I am writing as president of the Society for Academic Freedom and Scholarship (SAFS), and also as an NSERC-sponsored researcher. SAFS is dedicated to the maintenance of academic freedom, and of the merit principle, in Canadian post-secondary institutions of learning.
As you may know, NSERC has reinstated the practice of giving certain beginning-faculty research awards exclusively to women. These were formerly called Women's Faculty awards (WFA), but are now named University Faculty Awards (UFA). They provide a substantial contribution to the recipient's tenure-track salary for several years, as well as a research grant. I and many other scientists are deeply concerned at what amounts to flagrant discrimination in the distribution of a valuable research resource.
NSERC is the chief support in Canada for basic research in the natural sciences. Its mandate is, above all, to support excellence in research. It does so with extremely limited funding, even with recent supplements. It is therefore all the more important that funds be granted on the basis of excellence alone, not on the basis of ill-informed social engineering.
I have corresponded with President Brzustowski of NSERC on this issue. His response is that women still suffer "significant barriers" to careers in science. This commonly-held belief seems to be based almost entirely on the fact that the numbers of women researchers is lower in the sciences than in other fields. This discrepancy between the sexes is particularly marked in the physical sciences and engineering, a pattern seen throughout the world.
However, there is NO evidence that this is due either to deliberate or "systemic" discrimination. I cannot of course claim that there is no single instance anywhere in Canadian universities of such discrimination, but as a general explanation for the lower numbers of females, it is untenable.
There are now several studies showing that in the past two decades women have been preferentially hired in Canadian universities across several disciplines, including sciences (e.g., Irvine, 1996).

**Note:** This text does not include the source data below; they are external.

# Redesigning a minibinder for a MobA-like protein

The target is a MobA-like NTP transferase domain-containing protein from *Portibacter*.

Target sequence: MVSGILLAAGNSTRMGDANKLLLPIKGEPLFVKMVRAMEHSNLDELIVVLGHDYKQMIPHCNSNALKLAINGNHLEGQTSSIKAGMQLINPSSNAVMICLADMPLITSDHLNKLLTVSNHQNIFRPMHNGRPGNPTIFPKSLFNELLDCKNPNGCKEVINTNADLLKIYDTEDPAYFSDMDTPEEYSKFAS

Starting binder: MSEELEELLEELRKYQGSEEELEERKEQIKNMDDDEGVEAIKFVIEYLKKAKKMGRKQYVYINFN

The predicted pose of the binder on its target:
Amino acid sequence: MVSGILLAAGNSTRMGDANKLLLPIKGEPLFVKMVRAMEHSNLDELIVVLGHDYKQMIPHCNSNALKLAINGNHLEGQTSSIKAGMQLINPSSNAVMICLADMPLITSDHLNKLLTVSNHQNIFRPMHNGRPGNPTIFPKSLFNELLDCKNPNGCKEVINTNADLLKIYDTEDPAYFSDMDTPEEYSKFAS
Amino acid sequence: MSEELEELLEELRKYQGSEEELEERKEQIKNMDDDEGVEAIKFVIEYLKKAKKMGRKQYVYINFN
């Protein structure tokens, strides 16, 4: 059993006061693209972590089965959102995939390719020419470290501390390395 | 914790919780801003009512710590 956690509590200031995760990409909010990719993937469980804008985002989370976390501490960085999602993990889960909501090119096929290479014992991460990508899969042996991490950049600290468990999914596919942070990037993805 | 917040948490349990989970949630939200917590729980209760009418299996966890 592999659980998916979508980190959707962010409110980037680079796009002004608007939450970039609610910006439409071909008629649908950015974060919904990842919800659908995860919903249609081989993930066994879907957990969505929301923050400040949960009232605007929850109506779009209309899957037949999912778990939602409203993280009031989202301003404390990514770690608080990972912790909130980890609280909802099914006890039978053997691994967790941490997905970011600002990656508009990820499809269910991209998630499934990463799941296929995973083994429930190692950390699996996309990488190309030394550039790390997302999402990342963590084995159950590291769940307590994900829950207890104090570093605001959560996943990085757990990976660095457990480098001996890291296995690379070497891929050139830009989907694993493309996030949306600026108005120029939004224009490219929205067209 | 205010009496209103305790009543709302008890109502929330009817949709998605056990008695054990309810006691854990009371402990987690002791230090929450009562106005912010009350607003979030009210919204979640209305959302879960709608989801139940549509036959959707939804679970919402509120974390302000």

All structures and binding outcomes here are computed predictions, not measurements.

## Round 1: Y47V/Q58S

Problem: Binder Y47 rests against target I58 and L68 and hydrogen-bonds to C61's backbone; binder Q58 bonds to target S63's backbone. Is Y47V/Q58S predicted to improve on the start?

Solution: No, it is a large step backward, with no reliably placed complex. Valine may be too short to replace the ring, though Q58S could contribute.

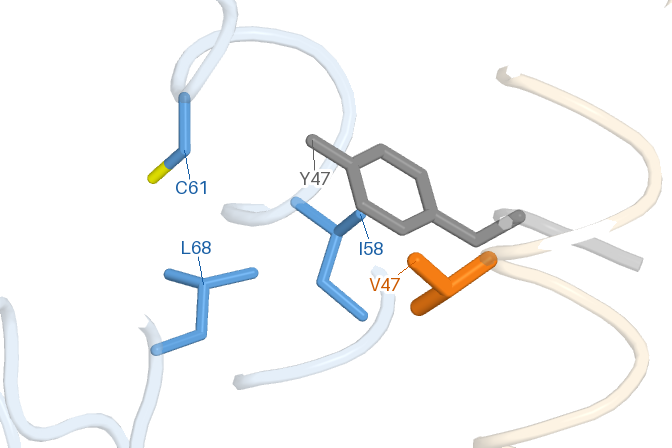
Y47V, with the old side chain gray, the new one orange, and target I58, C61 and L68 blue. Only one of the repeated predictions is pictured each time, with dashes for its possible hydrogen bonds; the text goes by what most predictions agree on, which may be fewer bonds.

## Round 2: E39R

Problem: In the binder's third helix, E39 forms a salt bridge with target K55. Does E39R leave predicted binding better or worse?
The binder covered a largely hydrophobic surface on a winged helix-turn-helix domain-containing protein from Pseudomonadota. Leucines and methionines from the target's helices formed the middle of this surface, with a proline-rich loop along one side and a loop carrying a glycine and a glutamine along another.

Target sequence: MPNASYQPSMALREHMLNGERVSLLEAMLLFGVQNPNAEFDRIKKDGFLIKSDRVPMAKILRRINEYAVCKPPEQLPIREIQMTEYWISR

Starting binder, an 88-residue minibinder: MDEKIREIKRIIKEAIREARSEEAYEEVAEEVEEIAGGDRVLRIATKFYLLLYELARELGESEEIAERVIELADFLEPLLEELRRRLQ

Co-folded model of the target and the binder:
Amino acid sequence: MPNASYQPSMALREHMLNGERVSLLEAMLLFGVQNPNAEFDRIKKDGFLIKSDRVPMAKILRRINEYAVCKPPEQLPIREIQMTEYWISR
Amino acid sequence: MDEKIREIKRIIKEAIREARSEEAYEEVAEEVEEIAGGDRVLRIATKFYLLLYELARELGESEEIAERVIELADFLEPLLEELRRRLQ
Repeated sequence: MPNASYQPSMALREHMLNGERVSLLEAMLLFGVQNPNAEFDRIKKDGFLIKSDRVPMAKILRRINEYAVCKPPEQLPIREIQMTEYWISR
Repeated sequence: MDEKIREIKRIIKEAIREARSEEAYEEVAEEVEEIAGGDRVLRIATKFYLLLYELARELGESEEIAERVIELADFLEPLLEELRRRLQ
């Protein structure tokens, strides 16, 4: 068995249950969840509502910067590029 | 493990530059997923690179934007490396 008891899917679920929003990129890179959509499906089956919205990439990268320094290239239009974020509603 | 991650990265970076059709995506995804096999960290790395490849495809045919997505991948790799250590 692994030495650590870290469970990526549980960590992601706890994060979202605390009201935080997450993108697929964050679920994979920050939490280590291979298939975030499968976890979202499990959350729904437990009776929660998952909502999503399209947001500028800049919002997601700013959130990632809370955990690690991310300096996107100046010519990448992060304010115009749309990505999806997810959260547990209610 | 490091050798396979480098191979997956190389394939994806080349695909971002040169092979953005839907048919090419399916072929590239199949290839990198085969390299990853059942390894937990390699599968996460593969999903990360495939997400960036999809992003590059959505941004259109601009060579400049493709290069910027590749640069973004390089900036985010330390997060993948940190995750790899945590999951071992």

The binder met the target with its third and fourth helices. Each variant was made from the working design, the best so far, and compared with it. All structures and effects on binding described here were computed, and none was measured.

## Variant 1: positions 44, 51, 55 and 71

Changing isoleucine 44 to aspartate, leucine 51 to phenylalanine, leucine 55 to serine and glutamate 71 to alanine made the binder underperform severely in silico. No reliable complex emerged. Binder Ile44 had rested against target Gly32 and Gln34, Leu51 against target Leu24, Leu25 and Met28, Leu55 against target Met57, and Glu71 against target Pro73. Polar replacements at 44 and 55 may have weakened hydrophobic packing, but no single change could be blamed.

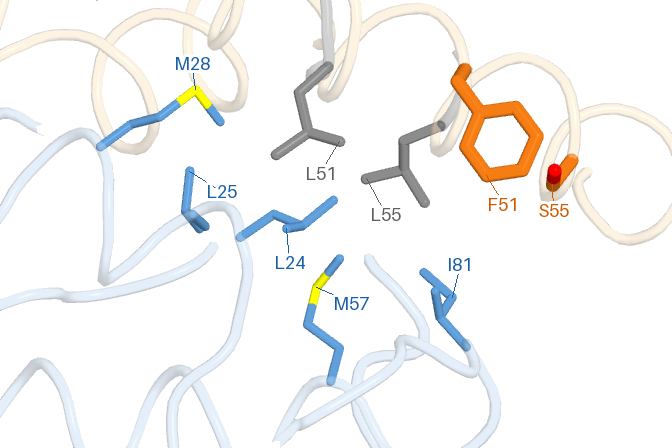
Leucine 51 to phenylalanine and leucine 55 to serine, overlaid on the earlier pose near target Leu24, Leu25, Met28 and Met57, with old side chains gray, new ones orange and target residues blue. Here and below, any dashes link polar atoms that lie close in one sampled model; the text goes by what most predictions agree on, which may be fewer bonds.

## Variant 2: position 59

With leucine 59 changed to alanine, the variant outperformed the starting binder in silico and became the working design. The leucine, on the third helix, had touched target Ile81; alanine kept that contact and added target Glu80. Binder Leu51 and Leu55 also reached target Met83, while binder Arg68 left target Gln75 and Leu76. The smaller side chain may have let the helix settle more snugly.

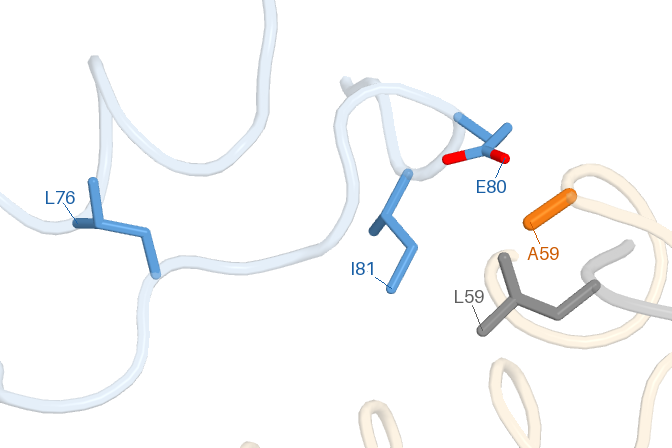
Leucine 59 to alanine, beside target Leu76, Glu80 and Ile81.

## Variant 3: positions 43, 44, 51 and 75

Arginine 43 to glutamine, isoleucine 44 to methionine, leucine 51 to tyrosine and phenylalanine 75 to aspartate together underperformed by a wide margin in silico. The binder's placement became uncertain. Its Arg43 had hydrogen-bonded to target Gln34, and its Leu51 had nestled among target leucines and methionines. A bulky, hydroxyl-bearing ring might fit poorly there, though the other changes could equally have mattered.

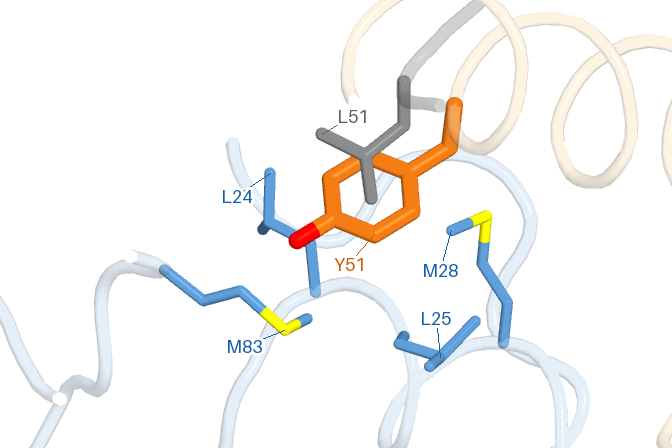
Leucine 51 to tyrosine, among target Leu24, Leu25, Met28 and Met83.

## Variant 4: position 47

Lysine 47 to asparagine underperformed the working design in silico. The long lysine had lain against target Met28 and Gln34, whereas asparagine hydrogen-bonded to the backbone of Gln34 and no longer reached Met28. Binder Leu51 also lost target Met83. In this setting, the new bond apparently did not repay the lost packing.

There is also ever-increasing evidence that the lower representation of women in the physical sciences is largely a matter of self-selection on the basis of interests and talents. Women achieve outstanding scores on math aptitude tests in much smaller numbers than men do (Benbow, 1988; Reisberg, 1998), and high mathematical ability is more critical for the physical than the biological sciences (where women have a representation approaching that of men). Even women very talented in math, however, often show strong preferences for more person-oriented occupations than men do and so do not gravitate to the physical sciences (Kleinfeld, 1999; Lubinski & Benbow, 1992). Moreover, the documented lower research productivity of women, evident in all disciplines (Cole & Zuckerman, 1987; Long, 1992; Schneider, 1998), may be especially notable in the sciences where objective criteria such as number of refereed publications are likely to be employed.

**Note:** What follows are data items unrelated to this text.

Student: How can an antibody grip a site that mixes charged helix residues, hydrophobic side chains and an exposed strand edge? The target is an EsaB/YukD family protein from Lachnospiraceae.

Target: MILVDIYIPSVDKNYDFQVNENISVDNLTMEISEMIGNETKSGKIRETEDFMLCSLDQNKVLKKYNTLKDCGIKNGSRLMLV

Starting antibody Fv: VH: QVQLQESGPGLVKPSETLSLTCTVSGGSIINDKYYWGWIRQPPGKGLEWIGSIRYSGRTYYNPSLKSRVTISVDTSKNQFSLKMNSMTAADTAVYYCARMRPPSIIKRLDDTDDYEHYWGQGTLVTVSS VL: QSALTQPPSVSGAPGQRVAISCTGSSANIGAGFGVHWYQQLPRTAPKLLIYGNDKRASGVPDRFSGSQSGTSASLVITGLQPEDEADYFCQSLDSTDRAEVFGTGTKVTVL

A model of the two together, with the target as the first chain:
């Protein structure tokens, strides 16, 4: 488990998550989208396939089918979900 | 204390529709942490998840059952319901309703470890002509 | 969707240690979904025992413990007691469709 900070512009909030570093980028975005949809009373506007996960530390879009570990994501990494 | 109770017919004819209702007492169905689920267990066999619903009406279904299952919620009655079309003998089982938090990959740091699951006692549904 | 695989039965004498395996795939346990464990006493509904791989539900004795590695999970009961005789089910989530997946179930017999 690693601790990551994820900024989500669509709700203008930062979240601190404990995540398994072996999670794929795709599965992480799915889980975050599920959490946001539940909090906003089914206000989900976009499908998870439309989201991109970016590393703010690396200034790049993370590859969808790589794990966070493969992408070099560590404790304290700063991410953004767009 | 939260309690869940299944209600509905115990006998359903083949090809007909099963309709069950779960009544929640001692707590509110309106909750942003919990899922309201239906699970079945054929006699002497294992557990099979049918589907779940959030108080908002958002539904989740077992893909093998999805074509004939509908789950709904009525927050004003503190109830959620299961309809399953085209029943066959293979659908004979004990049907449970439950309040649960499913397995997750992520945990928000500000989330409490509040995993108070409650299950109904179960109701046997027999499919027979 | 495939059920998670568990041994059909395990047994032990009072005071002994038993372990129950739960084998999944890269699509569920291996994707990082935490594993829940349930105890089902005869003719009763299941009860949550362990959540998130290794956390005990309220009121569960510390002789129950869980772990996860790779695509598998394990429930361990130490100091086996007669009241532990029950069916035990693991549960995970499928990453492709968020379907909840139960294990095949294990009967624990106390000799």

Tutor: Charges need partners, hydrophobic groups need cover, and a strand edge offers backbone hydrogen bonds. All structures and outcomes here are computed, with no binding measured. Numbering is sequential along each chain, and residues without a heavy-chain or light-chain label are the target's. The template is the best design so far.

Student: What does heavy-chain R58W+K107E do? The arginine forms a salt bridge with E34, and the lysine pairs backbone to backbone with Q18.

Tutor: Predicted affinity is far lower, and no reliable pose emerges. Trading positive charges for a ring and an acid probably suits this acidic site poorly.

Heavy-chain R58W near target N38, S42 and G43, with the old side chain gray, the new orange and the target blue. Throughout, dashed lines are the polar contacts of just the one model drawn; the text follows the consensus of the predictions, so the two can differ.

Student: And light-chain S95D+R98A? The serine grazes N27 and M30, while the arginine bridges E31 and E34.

The further argument that women students need female role models is unsubstantiated. The number of female students at universities has increased dramatically over the past decade, undeterred by the fact that a majority of instructors was male. I know of no credible evidence that university women learn better under female tutelage, nor that women faculty are more likely to attract highly-talented women students.

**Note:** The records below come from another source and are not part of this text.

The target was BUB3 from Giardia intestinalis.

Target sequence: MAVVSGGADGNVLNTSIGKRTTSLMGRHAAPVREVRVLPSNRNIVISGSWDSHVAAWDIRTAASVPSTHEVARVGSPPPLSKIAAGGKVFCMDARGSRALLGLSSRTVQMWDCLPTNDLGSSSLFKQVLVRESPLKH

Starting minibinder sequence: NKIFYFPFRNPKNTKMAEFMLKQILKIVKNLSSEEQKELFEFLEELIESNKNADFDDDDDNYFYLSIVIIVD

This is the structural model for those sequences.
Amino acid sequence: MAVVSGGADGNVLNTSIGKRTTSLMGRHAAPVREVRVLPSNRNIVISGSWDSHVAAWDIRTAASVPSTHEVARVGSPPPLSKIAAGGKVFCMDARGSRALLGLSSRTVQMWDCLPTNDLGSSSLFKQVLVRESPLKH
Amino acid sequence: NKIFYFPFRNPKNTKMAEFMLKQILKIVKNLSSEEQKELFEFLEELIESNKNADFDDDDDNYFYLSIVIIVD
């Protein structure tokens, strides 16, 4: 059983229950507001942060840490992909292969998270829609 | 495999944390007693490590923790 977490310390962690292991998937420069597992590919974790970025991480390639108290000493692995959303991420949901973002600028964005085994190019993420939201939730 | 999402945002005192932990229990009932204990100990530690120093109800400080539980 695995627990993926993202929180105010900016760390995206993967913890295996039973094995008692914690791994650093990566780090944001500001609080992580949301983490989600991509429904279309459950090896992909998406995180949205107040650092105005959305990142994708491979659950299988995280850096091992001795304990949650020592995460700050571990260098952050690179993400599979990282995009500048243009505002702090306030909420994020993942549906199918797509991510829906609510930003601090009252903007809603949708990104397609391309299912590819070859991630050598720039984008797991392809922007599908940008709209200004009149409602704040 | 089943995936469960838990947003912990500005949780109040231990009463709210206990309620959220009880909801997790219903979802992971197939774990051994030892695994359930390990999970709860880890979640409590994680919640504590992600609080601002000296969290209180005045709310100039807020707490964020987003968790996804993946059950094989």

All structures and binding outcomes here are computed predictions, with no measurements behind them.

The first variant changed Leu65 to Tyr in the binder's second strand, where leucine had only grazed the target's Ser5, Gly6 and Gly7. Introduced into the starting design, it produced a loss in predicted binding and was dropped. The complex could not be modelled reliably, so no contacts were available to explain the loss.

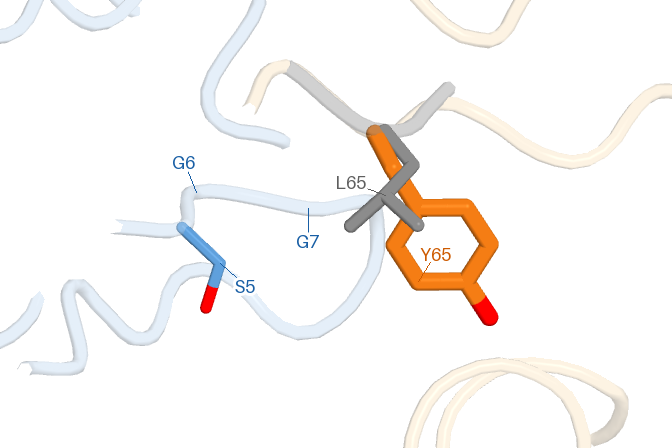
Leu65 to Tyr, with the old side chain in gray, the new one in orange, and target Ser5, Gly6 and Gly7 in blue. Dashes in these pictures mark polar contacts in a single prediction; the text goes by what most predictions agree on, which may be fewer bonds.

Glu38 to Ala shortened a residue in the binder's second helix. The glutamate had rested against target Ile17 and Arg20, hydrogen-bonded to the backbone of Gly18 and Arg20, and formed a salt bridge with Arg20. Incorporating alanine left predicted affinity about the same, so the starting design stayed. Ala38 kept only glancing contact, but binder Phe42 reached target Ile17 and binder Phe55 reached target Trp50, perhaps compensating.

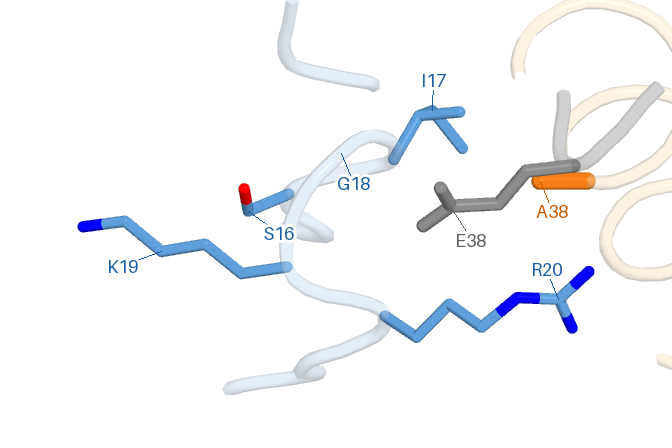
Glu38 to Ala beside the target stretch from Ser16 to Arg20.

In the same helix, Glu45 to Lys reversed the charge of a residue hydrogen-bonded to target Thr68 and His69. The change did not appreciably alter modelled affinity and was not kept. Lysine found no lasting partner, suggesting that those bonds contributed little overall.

Across several years when similar NSERC awards (then called URFs) were available to both men and women, of those individuals identifiable by sex, 57 went to women and 363 to men. (A higher percentage of women applicants received awards even then.)* This means that in a fairer competition, less than 15% of the awards went to women. Now, of course, women receive 100% of the awards. Last year, 22 women received UFAs, amounting to well over a million dollars of exclusively "girl money".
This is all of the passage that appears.